• [PROBLEM STATEMENT] For this exercise, set down all the records exactly as given.

• [THE RECORDS]
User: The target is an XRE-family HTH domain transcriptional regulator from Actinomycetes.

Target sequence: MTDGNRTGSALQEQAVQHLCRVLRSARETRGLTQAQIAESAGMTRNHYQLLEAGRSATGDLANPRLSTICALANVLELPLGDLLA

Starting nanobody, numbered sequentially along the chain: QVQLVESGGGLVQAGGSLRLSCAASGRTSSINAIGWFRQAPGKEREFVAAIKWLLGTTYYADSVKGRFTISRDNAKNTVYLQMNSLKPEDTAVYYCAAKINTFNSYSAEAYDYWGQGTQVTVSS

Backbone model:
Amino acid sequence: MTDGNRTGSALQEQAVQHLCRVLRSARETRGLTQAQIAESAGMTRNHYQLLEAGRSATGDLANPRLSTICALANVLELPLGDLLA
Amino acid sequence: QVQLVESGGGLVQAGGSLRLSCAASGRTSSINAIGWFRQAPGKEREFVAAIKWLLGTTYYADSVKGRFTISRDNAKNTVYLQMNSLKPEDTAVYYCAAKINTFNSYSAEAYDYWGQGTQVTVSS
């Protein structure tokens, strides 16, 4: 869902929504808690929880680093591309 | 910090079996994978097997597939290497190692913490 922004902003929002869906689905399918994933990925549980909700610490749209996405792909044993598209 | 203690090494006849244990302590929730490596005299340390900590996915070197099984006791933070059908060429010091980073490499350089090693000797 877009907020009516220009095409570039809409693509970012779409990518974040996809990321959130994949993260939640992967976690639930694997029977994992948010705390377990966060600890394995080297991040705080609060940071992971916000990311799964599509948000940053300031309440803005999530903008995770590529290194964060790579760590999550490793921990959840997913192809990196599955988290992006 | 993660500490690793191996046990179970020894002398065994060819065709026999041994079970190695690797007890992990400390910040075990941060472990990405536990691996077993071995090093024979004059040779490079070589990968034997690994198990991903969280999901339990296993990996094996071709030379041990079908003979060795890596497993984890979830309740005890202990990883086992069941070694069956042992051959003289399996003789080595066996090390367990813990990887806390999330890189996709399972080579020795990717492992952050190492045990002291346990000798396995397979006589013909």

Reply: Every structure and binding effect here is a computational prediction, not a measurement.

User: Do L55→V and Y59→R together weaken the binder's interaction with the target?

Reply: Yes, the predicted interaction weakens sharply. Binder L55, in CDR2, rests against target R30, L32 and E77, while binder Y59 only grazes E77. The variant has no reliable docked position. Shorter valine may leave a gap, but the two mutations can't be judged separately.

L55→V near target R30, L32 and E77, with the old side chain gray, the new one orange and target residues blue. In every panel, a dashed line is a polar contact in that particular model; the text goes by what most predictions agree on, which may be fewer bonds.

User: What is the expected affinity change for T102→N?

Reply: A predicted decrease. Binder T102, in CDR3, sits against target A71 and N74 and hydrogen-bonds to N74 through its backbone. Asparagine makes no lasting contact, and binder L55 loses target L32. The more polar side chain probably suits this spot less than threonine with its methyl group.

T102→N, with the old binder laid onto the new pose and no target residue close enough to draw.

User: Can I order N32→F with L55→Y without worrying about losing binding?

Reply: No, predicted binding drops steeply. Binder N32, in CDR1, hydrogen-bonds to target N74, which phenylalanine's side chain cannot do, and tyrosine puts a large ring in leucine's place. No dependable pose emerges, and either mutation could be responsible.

• [RESULT OF THE EXERCISE]
User: The target is an XRE-family HTH domain transcriptional regulator from Actinomycetes.

Target sequence: MTDGNRTGSALQEQAVQHLCRVLRSARETRGLTQAQIAESAGMTRNHYQLLEAGRSATGDLANPRLSTICALANVLELPLGDLLA

Starting nanobody, numbered sequentially along the chain: QVQLVESGGGLVQAGGSLRLSCAASGRTSSINAIGWFRQAPGKEREFVAAIKWLLGTTYYADSVKGRFTISRDNAKNTVYLQMNSLKPEDTAVYYCAAKINTFNSYSAEAYDYWGQGTQVTVSS

Backbone model:
Amino acid sequence: MTDGNRTGSALQEQAVQHLCRVLRSARETRGLTQAQIAESAGMTRNHYQLLEAGRSATGDLANPRLSTICALANVLELPLGDLLA
Amino acid sequence: QVQLVESGGGLVQAGGSLRLSCAASGRTSSINAIGWFRQAPGKEREFVAAIKWLLGTTYYADSVKGRFTISRDNAKNTVYLQMNSLKPEDTAVYYCAAKINTFNSYSAEAYDYWGQGTQVTVSS
């Protein structure tokens, strides 16, 4: 869902929504808690929880680093591309 | 910090079996994978097997597939290497190692913490 922004902003929002869906689905399918994933990925549980909700610490749209996405792909044993598209 | 203690090494006849244990302590929730490596005299340390900590996915070197099984006791933070059908060429010091980073490499350089090693000797 877009907020009516220009095409570039809409693509970012779409990518974040996809990321959130994949993260939640992967976690639930694997029977994992948010705390377990966060600890394995080297991040705080609060940071992971916000990311799964599509948000940053300031309440803005999530903008995770590529290194964060790579760590999550490793921990959840997913192809990196599955988290992006 | 993660500490690793191996046990179970020894002398065994060819065709026999041994079970190695690797007890992990400390910040075990941060472990990405536990691996077993071995090093024979004059040779490079070589990968034997690994198990991903969280999901339990296993990996094996071709030379041990079908003979060795890596497993984890979830309740005890202990990883086992069941070694069956042992051959003289399996003789080595066996090390367990813990990887806390999330890189996709399972080579020795990717492992952050190492045990002291346990000798396995397979006589013909």

Reply: Every structure and binding effect here is a computational prediction, not a measurement.

User: Do L55→V and Y59→R together weaken the binder's interaction with the target?

Reply: Yes, the predicted interaction weakens sharply. Binder L55, in CDR2, rests against target R30, L32 and E77, while binder Y59 only grazes E77. The variant has no reliable docked position. Shorter valine may leave a gap, but the two mutations can't be judged separately.

L55→V near target R30, L32 and E77, with the old side chain gray, the new one orange and target residues blue. In every panel, a dashed line is a polar contact in that particular model; the text goes by what most predictions agree on, which may be fewer bonds.

User: What is the expected affinity change for T102→N?

Reply: A predicted decrease. Binder T102, in CDR3, sits against target A71 and N74 and hydrogen-bonds to N74 through its backbone. Asparagine makes no lasting contact, and binder L55 loses target L32. The more polar side chain probably suits this spot less than threonine with its methyl group.

T102→N, with the old binder laid onto the new pose and no target residue close enough to draw.

User: Can I order N32→F with L55→Y without worrying about losing binding?

Reply: No, predicted binding drops steeply. Binder N32, in CDR1, hydrogen-bonds to target N74, which phenylalanine's side chain cannot do, and tyrosine puts a large ring in leucine's place. No dependable pose emerges, and either mutation could be responsible.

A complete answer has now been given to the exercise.